As noted above, while Christians suffer much religious persecution, other faiths suffer as well, mostly for the same reason. The USCIRF has reported that “although China recognizes Buddhism, Catholicism, Islam, Protestantism, and Taoism, adherents of groups with perceived foreign influence—such as underground Catholics, house church Protestants, Uyghurs and other Muslims, and Tibetan Buddhists—and those from other religious movements, such as Falun Gong and the Church of Almighty God, are especially vulnerable to persecution.” Moreover, despite the Vatican’s agreement with Beijing, seen as a surrender by many, the communist “authorities continued to harass and detain underground Catholic priests who refuse to join the state-controlled Catholic association.”
Yet even after enhancing surveillance, tightening censorship, and increasing punishments, Xi and the CCP have failed to prevent Chinese from answering God’s call. With between 93 million and 115 million Protestants in China by one estimate, along with 10 to 12 million Catholics and additional adherents to other faiths, CCP members are badly outnumbered by religious believers. No wonder communist apparatchiks are nervous. Hence their desperate campaign to suppress religious faith and coopt religious organizations.
Yet the CCP will fail. People of faith, especially leaders in underground churches, are paying a terrible price for living their beliefs. Yet the regime is stoking, not eradicating, opposition. Most Chinese Christians simply want to be left alone to worship God. By attacking their most important beliefs, the CCP has forced believers to resist ever more vigorously the regime’s dictates.
For example, Christians made up a disproportionate share of human rights lawyers, most of whom have since been disbarred or imprisoned by the Xi government. Many Chinese house churches further decentralized their activities to avoid detection, while some congregations turned out to defend their sanctuaries from government assault. These battles left them with little doubt that the CCP was not their friend but God’s enemy. As government repression continues to rise, so will resistance, even if largely driven underground. As Duke University’s Lian Xi observed, Christians “have come to see the political potential of Christianity as a force for change.”
This means that more Chinese are likely to turn to God. The PRC suffers from a spiritual vacuum, in which the Communist Party is unable to meet the Chinese people’s deepest needs. Indeed, the young have unsettled Xi and the regime by rebelling against their elders’ expectations, adopting the memes “lying flat” and “let it rot.” The Chinese people evidently yearn for more than party propaganda.
In fact, popular frustration dramatically burst forth last fall with protests against the regime’s draconian COVID regulations.

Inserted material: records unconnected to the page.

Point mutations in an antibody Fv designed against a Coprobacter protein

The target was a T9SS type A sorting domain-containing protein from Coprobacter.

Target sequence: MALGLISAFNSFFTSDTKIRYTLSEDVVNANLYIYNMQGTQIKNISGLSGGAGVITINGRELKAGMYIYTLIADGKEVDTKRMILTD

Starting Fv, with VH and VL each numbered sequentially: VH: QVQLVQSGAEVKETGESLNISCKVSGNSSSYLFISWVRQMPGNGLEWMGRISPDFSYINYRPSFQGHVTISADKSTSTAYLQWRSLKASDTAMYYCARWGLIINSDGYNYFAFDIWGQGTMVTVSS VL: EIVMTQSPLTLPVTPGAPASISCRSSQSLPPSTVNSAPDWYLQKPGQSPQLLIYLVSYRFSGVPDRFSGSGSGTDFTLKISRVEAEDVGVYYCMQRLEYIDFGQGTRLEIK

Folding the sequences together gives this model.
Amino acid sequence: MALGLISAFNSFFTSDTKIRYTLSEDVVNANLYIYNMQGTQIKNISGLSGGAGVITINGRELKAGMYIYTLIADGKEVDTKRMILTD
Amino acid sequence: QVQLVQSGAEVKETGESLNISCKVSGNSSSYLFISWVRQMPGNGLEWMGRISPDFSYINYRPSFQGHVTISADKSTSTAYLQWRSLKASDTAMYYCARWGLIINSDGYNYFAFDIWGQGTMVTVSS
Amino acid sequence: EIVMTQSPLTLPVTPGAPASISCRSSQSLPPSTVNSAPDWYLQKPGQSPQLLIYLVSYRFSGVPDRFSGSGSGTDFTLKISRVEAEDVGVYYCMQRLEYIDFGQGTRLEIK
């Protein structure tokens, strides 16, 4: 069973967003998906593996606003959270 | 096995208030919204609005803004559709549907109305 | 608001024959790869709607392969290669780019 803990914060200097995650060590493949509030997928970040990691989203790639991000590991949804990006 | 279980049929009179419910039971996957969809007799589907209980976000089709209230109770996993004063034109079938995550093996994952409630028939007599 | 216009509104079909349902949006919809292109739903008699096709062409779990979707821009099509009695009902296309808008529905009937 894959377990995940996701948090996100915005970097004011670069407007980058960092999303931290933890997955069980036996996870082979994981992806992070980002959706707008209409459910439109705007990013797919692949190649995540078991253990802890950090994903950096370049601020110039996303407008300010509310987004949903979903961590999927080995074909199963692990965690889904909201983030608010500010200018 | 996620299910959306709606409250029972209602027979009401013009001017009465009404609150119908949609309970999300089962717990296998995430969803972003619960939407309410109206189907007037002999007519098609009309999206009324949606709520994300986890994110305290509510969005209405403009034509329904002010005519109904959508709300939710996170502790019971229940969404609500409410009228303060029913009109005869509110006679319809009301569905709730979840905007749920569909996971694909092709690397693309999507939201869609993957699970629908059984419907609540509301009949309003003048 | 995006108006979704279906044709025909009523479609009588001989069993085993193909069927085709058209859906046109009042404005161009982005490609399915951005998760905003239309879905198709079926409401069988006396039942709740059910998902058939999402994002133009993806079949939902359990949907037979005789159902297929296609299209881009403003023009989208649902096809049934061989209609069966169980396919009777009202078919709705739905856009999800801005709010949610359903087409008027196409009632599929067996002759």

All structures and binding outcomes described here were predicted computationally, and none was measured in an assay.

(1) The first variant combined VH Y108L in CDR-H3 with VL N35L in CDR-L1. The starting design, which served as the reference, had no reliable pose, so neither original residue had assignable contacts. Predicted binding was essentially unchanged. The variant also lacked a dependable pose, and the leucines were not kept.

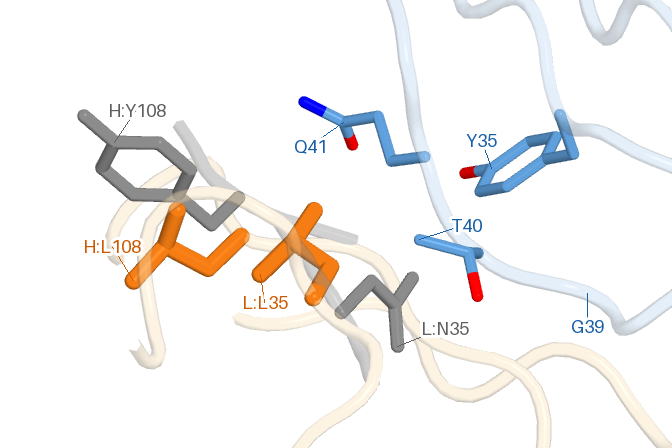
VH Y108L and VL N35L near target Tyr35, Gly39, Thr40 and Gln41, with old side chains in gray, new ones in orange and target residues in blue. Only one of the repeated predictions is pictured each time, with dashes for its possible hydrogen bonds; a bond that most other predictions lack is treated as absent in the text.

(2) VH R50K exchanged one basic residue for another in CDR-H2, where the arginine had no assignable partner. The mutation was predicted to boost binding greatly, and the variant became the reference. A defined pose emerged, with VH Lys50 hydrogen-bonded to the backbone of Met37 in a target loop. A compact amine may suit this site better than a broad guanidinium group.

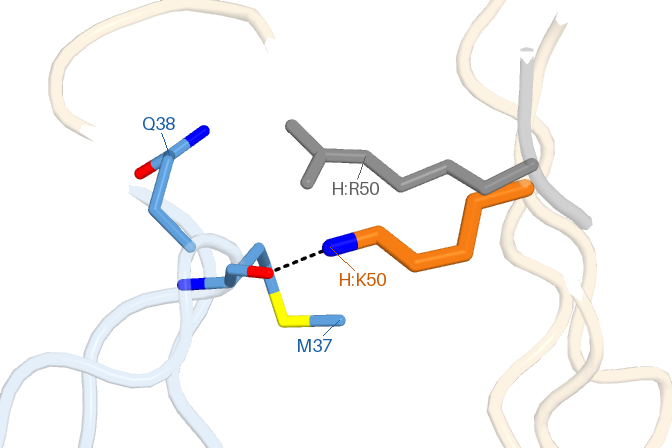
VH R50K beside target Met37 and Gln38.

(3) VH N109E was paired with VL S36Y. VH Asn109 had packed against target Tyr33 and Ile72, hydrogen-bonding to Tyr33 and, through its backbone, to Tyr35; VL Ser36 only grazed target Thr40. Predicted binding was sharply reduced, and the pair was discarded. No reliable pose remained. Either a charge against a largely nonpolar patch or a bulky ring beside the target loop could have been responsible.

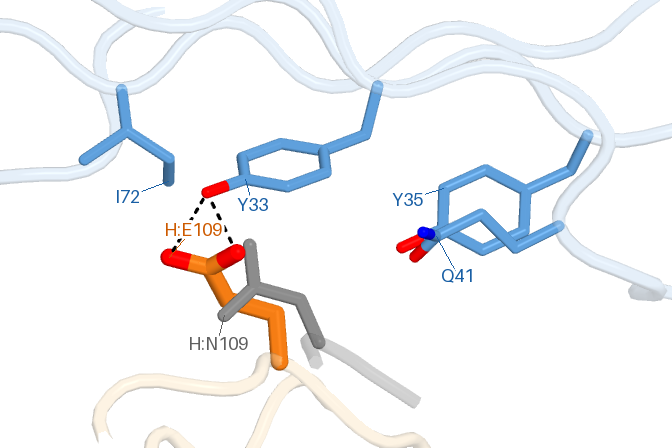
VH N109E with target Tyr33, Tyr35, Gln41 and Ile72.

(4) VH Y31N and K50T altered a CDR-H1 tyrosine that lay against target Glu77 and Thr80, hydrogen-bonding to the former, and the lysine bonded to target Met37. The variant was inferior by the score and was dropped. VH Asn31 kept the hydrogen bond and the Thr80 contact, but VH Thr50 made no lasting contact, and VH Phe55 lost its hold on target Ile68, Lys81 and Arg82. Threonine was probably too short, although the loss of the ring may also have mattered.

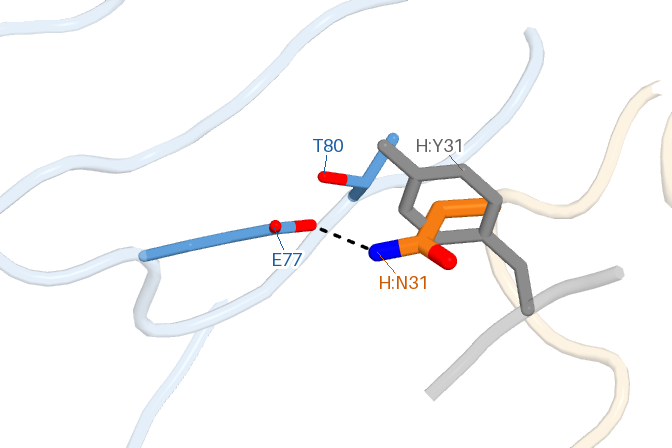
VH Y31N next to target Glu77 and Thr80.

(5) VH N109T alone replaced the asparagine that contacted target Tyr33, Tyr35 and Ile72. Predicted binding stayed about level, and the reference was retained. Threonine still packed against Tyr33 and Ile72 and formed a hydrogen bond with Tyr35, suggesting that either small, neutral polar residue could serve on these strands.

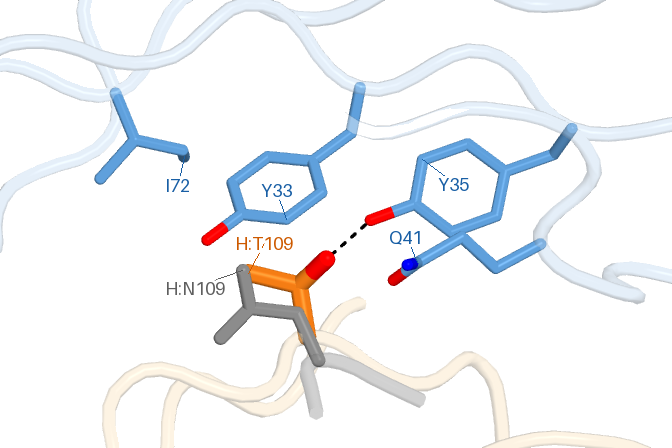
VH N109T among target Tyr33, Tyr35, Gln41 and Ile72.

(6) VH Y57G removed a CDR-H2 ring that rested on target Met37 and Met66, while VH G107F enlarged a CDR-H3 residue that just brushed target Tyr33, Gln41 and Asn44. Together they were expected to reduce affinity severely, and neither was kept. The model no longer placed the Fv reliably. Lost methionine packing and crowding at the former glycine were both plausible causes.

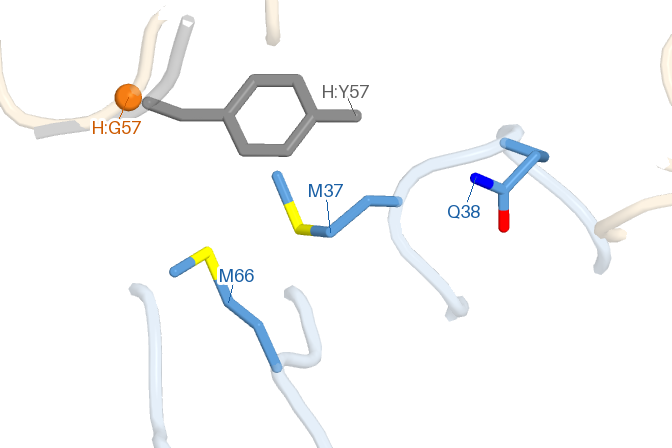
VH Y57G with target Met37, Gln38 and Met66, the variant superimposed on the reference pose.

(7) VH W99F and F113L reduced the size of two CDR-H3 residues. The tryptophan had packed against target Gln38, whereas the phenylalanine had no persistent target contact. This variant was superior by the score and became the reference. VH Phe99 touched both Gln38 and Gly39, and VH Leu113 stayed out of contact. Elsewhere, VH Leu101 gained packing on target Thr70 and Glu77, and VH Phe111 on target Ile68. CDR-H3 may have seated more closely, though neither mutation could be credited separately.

The CCP has nothing to offer in the battle to win hearts and minds. In contrast, Christians and other believers offer community, meaning, and hope. As Lian explained: “What really makes the government nervous is Christianity’s claim to universal rights and values.”
Apparently Xi believes he can suppress one of mankind’s deepest impulses. Thousands of years of human experience demonstrate that he is wrong. Like King Herod Agrippa, Xi might rue demanding that people treat him and his party as demi-gods.